7. Comparisons, limitations, and open questions
Several comparisons recur across the literature. Relative to LIF, the pendulum neuron in (Bose, 29 Jul 2025) is second-order, explicitly nonlinear, and phase-encoding; relative to the Izhikevich model, it lacks an adaptation variable but provides direct phase-based dynamics and complex oscillatory computation (Bose, 29 Jul 2025). Relative to the Adler or 8-neuron reduction, the full laser model in (Dolcemascolo et al., 2018) captures resonator behavior and multipulse excitability that the overdamped reduction cannot. Relative to standard feedforward neural nonlinearities, the synchronized nano-oscillator neuron offers a non-monotonic transfer curve with native XOR capability (Vodenicarevic et al., 2017).
The limitations are equally consistent. "Pendulum Model of Spiking Neurons" notes computational cost, parameter sensitivity, lack of explicit adaptation, and limited empirical benchmarking (Bose, 29 Jul 2025). "Wave to pulse generation" is conceptual and assumes 1D diffusion, homogeneous cleft structure, constant neurotransmitter velocity, and no fitted biophysical parameters; it also notes limited direct biological evidence for cleft-scale ion and neurotransmitter dynamics (Castellanos, 2018). The Purkinje-neuron oscillator model is tied to slow in vitro oscillations and does not establish that all neural timing phenomena are pendulum-like (Abrams et al., 2011). Hardware-oriented oscillator neurons remain constrained by synchronization regions, device variability, and on-chip learning challenges (Vodenicarevic et al., 2017).
A common misconception is that a pendulum neuron is merely a metaphor for periodic firing. The cited work shows a narrower and more technical meaning. In some cases, the governing equation is literally that of a damped, driven pendulum (Bose, 29 Jul 2025, Dolcemascolo et al., 2018). In others, the system is mathematically equivalent to a parametric oscillator or to coupled phase oscillators with inertia and damping (Abrams et al., 2011, Anand et al., 11 Mar 2026). The defining feature is not generic periodicity but the use of oscillator state variables—phase, angular velocity, interference amplitude, or synchronization manifold—as the substrate of neural computation or spike generation.

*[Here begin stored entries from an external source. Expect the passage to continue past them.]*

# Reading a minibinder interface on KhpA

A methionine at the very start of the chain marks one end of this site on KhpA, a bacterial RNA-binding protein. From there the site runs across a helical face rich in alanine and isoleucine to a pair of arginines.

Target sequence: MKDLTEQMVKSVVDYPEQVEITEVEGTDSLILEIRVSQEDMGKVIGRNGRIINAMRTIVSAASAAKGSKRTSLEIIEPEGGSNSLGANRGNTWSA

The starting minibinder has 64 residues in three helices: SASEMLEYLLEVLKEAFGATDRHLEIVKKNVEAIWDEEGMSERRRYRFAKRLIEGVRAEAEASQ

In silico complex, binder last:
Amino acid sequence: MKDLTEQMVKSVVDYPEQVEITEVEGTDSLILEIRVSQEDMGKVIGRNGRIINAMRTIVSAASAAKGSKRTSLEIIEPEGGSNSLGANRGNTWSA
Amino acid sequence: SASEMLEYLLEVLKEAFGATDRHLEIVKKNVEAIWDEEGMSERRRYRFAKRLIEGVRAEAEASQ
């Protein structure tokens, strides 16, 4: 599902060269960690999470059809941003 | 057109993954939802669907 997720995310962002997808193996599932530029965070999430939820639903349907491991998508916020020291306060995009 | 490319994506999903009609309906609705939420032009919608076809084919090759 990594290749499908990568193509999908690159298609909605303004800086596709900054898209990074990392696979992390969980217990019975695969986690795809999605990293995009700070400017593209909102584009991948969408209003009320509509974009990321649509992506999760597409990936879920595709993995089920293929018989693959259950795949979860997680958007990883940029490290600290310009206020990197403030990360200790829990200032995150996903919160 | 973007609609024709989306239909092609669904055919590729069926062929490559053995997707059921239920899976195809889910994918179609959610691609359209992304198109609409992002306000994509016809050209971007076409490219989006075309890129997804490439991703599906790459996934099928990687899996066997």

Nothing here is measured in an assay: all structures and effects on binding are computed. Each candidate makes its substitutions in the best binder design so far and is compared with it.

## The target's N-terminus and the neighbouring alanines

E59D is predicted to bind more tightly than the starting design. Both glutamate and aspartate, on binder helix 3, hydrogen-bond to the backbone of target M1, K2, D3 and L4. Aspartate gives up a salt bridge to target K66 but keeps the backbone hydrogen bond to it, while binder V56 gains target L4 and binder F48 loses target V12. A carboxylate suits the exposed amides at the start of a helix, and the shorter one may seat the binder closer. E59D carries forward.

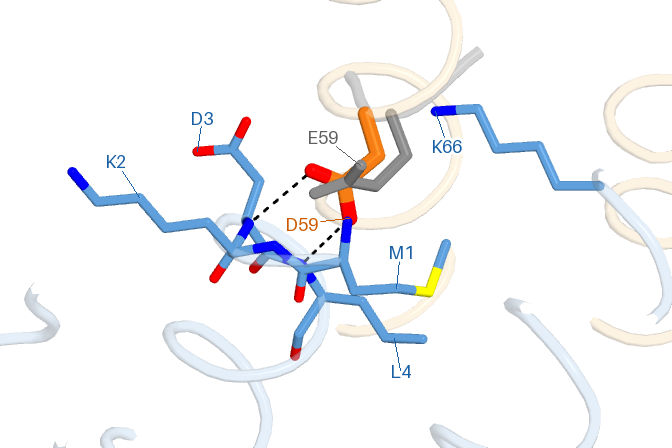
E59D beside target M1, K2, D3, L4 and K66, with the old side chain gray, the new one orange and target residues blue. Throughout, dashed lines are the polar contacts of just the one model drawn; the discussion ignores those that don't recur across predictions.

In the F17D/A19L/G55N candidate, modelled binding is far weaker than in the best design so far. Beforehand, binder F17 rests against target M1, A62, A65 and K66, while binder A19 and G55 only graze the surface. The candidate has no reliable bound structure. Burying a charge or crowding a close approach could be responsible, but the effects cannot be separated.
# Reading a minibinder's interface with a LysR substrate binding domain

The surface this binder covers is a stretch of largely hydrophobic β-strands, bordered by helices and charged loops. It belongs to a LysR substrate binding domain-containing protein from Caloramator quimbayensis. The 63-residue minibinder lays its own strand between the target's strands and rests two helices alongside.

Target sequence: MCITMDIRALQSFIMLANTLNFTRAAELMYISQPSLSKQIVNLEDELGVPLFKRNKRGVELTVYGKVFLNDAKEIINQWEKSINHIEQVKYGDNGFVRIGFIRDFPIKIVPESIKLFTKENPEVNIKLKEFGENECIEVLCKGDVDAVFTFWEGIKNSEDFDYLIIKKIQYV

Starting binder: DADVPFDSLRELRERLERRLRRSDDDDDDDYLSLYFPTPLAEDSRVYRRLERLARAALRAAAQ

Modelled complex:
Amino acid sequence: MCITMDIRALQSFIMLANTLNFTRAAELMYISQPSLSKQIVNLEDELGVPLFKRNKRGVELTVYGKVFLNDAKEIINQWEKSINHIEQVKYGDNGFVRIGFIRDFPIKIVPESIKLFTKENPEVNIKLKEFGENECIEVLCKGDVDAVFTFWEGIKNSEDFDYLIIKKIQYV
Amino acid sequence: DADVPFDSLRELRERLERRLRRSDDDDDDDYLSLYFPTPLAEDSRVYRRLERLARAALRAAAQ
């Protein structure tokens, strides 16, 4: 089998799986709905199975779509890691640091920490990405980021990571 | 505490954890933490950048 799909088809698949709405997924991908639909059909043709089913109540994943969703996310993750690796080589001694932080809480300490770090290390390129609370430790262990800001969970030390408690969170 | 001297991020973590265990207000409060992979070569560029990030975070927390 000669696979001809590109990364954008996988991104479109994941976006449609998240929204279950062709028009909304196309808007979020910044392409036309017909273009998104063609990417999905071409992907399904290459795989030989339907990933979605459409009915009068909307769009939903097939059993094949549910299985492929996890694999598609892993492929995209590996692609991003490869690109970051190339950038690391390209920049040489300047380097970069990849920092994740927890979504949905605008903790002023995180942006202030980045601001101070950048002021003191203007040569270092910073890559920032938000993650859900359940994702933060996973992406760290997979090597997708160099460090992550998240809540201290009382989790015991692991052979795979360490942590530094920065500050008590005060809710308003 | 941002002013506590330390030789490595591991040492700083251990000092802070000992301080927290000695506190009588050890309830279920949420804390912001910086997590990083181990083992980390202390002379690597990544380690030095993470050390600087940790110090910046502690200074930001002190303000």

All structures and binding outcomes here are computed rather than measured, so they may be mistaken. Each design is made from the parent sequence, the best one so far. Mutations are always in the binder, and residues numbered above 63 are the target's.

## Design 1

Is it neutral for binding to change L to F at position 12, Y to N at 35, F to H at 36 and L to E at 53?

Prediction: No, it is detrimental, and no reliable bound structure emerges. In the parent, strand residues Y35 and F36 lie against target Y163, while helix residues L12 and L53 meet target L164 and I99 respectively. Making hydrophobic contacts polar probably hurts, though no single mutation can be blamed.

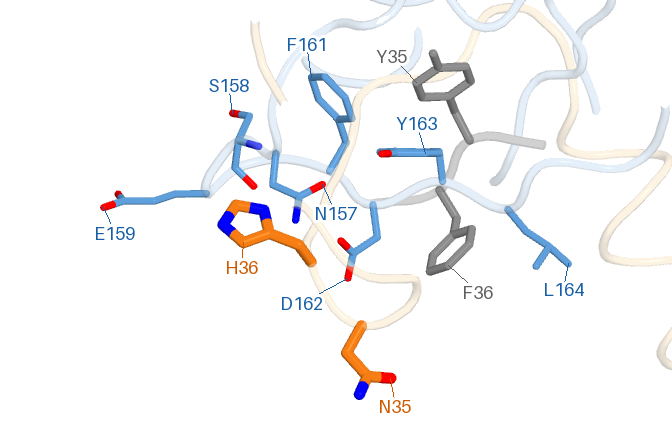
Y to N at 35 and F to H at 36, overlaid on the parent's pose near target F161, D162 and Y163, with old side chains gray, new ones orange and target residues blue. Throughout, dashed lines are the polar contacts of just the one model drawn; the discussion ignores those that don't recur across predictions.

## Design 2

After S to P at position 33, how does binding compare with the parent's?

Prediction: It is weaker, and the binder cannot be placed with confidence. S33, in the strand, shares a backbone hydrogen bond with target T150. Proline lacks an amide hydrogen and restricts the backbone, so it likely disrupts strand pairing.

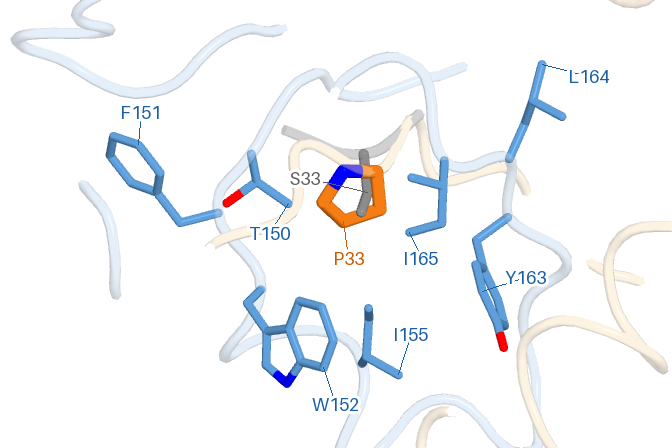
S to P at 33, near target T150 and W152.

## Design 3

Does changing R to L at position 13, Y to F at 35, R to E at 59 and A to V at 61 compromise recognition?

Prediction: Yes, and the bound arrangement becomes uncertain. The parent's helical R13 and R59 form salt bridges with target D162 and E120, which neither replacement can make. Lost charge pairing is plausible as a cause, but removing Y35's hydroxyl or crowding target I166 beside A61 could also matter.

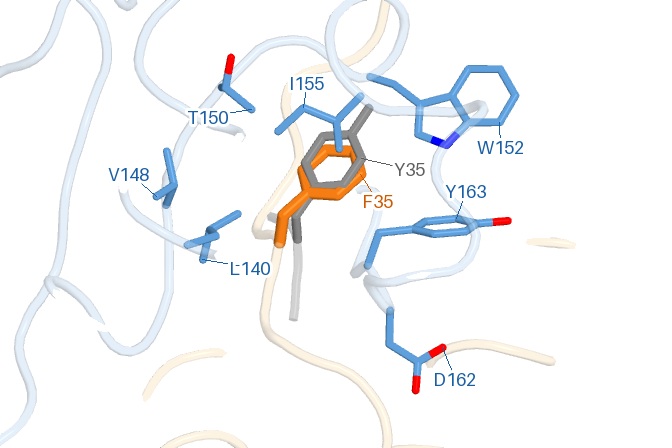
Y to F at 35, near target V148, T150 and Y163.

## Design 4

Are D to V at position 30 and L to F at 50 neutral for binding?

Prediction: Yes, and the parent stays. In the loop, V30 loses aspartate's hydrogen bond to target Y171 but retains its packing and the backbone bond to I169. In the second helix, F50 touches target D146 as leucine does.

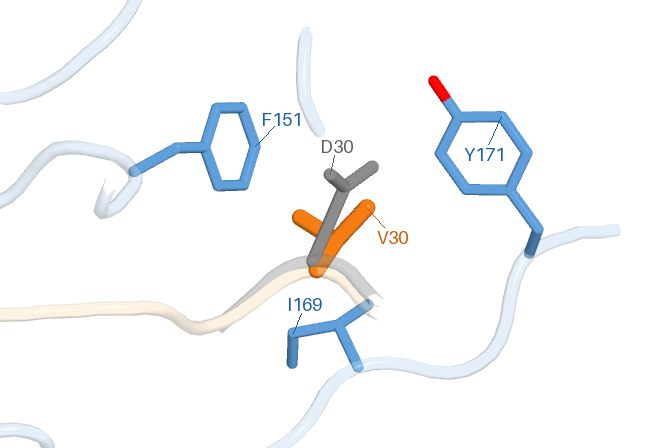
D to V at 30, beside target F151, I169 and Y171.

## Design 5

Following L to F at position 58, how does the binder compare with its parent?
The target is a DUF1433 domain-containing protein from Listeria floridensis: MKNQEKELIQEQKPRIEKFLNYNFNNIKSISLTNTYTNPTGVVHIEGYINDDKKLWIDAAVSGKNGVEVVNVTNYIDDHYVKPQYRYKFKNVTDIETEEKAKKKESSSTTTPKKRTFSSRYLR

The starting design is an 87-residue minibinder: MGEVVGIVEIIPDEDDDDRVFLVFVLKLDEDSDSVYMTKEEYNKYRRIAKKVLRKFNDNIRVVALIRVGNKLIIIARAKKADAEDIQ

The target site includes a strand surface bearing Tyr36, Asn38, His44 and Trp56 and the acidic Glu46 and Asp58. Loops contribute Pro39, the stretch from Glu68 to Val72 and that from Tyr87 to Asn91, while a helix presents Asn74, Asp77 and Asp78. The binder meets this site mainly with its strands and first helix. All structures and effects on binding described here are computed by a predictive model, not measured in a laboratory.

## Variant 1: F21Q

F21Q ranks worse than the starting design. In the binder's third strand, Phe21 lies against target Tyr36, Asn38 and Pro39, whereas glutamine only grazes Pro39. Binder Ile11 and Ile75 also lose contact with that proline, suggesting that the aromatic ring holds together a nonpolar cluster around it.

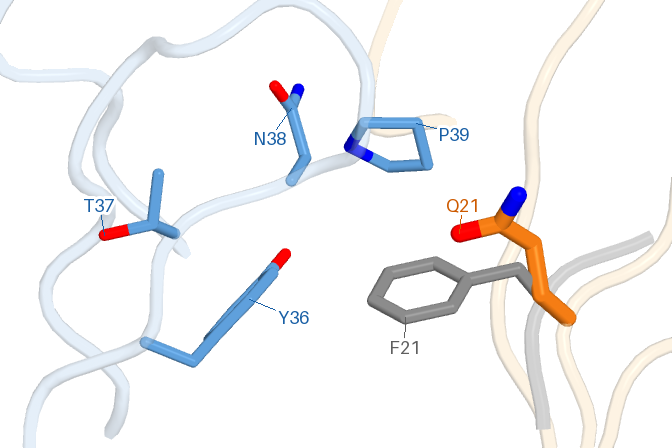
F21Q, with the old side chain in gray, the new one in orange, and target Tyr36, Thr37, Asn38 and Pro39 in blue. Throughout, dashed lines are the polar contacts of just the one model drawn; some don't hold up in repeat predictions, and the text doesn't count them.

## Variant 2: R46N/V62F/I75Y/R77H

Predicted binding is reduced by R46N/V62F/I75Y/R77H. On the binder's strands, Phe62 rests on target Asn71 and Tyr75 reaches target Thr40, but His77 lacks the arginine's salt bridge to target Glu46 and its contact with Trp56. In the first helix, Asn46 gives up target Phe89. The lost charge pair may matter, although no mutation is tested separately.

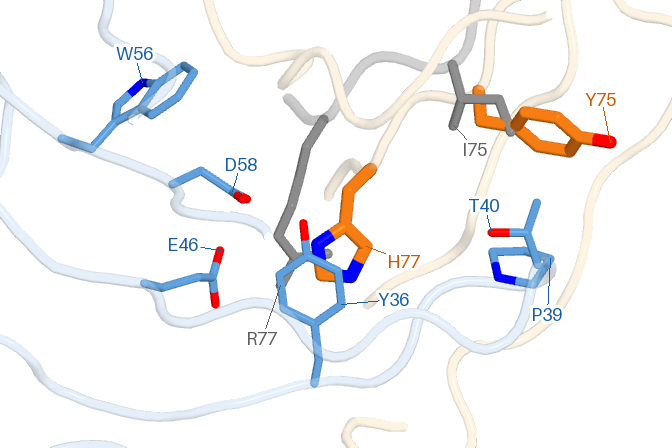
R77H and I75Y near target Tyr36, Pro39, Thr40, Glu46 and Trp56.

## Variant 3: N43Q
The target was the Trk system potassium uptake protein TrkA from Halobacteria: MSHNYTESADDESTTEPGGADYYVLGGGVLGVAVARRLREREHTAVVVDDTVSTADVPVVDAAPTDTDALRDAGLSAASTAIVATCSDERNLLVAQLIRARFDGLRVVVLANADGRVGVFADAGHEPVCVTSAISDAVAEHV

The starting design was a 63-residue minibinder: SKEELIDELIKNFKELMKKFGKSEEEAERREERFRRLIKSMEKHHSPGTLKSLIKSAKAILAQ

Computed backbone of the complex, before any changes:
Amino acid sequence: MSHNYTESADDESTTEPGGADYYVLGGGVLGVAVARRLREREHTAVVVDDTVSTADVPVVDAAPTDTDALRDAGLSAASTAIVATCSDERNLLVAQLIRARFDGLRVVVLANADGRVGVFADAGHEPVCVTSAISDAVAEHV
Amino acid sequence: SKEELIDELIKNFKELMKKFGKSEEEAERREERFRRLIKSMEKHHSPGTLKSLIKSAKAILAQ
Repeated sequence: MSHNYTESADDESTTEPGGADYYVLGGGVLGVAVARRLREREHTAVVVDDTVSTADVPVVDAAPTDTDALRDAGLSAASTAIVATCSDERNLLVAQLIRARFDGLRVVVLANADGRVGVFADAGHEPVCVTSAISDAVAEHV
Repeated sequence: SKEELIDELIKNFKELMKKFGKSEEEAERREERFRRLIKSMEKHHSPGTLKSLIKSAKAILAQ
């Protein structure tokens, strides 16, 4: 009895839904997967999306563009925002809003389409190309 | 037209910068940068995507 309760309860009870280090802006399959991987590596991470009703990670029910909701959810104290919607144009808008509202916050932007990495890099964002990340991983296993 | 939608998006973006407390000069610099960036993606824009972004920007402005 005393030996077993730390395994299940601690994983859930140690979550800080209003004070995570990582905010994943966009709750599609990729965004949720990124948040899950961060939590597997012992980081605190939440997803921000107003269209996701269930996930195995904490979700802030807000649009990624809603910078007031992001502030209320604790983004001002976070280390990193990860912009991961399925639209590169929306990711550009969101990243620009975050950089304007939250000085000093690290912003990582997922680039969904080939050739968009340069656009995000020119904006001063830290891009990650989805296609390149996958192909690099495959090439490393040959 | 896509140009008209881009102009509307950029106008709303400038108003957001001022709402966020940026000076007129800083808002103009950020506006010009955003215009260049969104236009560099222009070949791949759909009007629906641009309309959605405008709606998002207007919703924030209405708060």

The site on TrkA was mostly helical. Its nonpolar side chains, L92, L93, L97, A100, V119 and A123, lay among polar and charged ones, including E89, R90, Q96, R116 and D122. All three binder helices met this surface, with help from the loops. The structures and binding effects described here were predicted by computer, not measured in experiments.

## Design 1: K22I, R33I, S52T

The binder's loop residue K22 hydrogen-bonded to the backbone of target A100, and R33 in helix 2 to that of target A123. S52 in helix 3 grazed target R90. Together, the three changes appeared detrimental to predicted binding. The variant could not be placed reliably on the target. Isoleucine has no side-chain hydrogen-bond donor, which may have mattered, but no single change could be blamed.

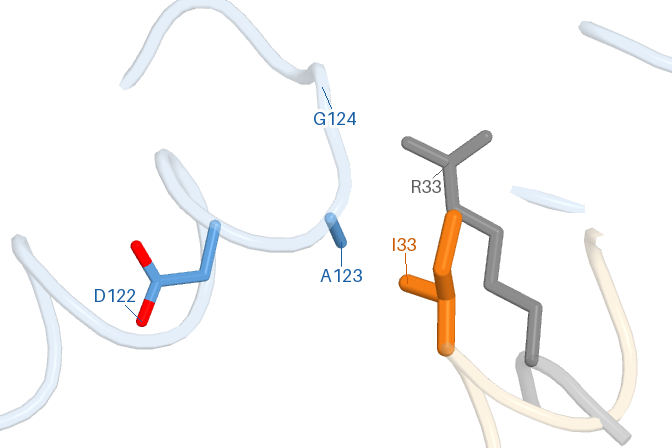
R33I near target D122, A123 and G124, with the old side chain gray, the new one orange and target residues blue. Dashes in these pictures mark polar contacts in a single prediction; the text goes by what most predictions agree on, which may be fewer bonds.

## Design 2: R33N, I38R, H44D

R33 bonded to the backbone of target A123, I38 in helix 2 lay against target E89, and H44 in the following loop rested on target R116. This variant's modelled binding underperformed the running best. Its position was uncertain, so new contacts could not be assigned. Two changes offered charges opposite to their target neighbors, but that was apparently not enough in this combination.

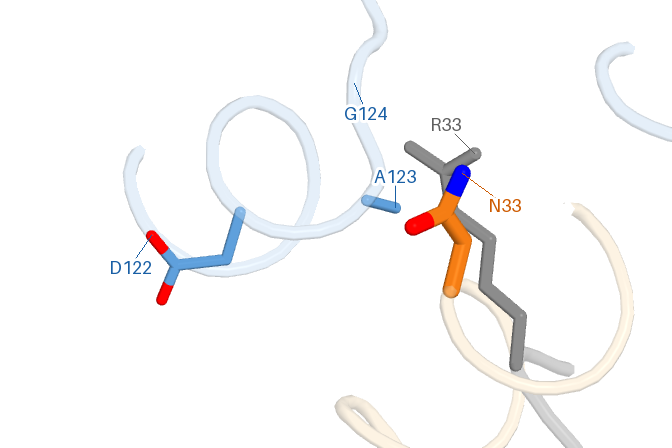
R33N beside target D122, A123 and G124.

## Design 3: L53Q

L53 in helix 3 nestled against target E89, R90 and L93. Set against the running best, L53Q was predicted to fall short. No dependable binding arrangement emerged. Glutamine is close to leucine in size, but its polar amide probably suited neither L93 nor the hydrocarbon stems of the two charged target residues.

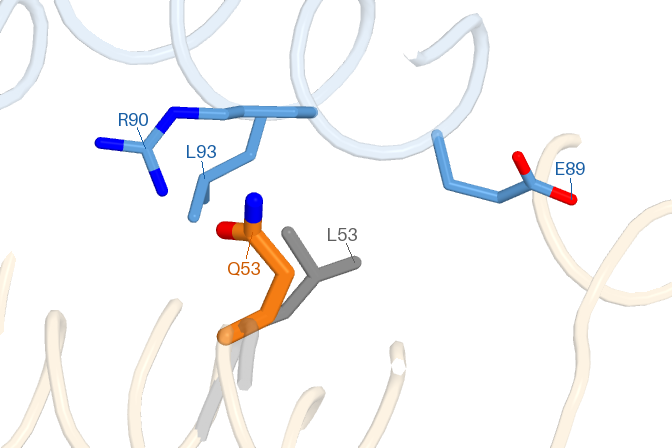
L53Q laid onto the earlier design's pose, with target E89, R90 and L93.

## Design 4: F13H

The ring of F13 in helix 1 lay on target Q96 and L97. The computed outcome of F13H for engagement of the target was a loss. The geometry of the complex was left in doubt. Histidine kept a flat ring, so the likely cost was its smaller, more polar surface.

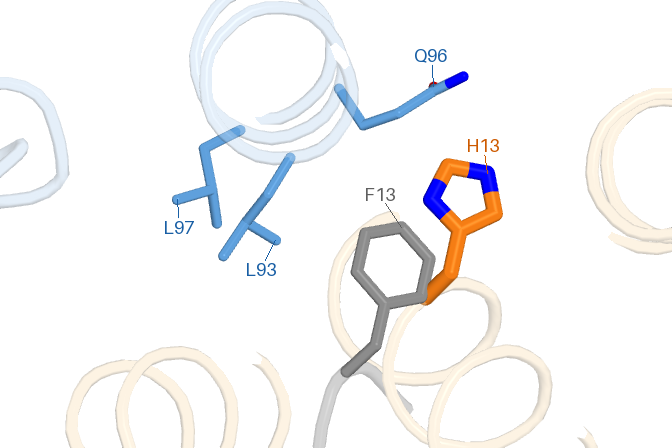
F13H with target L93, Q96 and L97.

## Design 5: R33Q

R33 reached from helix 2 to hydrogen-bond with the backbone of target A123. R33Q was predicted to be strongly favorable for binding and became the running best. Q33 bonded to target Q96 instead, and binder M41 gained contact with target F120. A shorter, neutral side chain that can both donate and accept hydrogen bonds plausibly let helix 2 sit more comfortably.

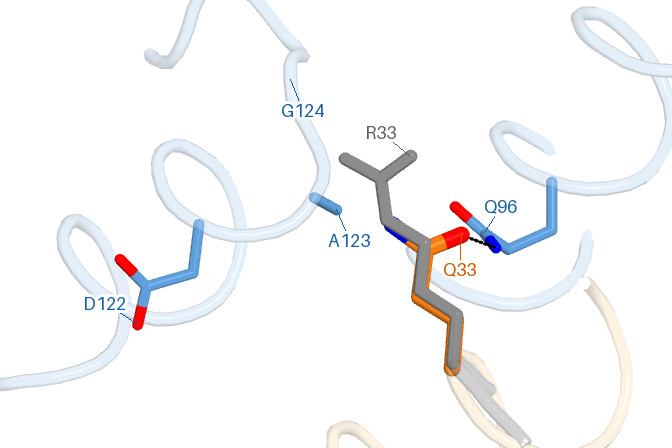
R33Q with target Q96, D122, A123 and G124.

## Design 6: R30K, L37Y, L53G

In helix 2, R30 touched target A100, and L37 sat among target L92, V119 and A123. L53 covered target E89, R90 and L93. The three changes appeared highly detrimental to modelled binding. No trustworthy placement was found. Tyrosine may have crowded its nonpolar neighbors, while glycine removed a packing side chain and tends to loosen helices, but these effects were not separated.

Another misconception is that pendulum neurons are exclusively biological models. The literature spans biological interpretation, artificial neuromorphic design, and physical-computing realizations. The same oscillator formalism appears in spiking-neuron models (Bose, 29 Jul 2025), synaptic wave models (Castellanos, 2018), reservoir computing (Mandal et al., 2022), nano-oscillator neural hardware (Vodenicarevic et al., 2017), optical excitable systems (Dolcemascolo et al., 2018), and adaptive oscillator networks with Hebbian or STDP-like coupling (Anand et al., 11 Mar 2026). This suggests that "pendulum neuron" names a family of oscillator-based neural abstractions rather than a single canonical model.
Across these works, the most stable synthesis is that a pendulum neuron is a neuron or neuron-like unit whose state evolution is organized by oscillator mechanics: damping, forcing, phase advance, resonance, synchronization, and threshold crossings. In that framework, spikes are emergent discrete events riding on a continuous oscillatory substrate, and computation is naturally expressed in phase relations, interference structure, and adaptive coupling rather than in scalar membrane integration alone.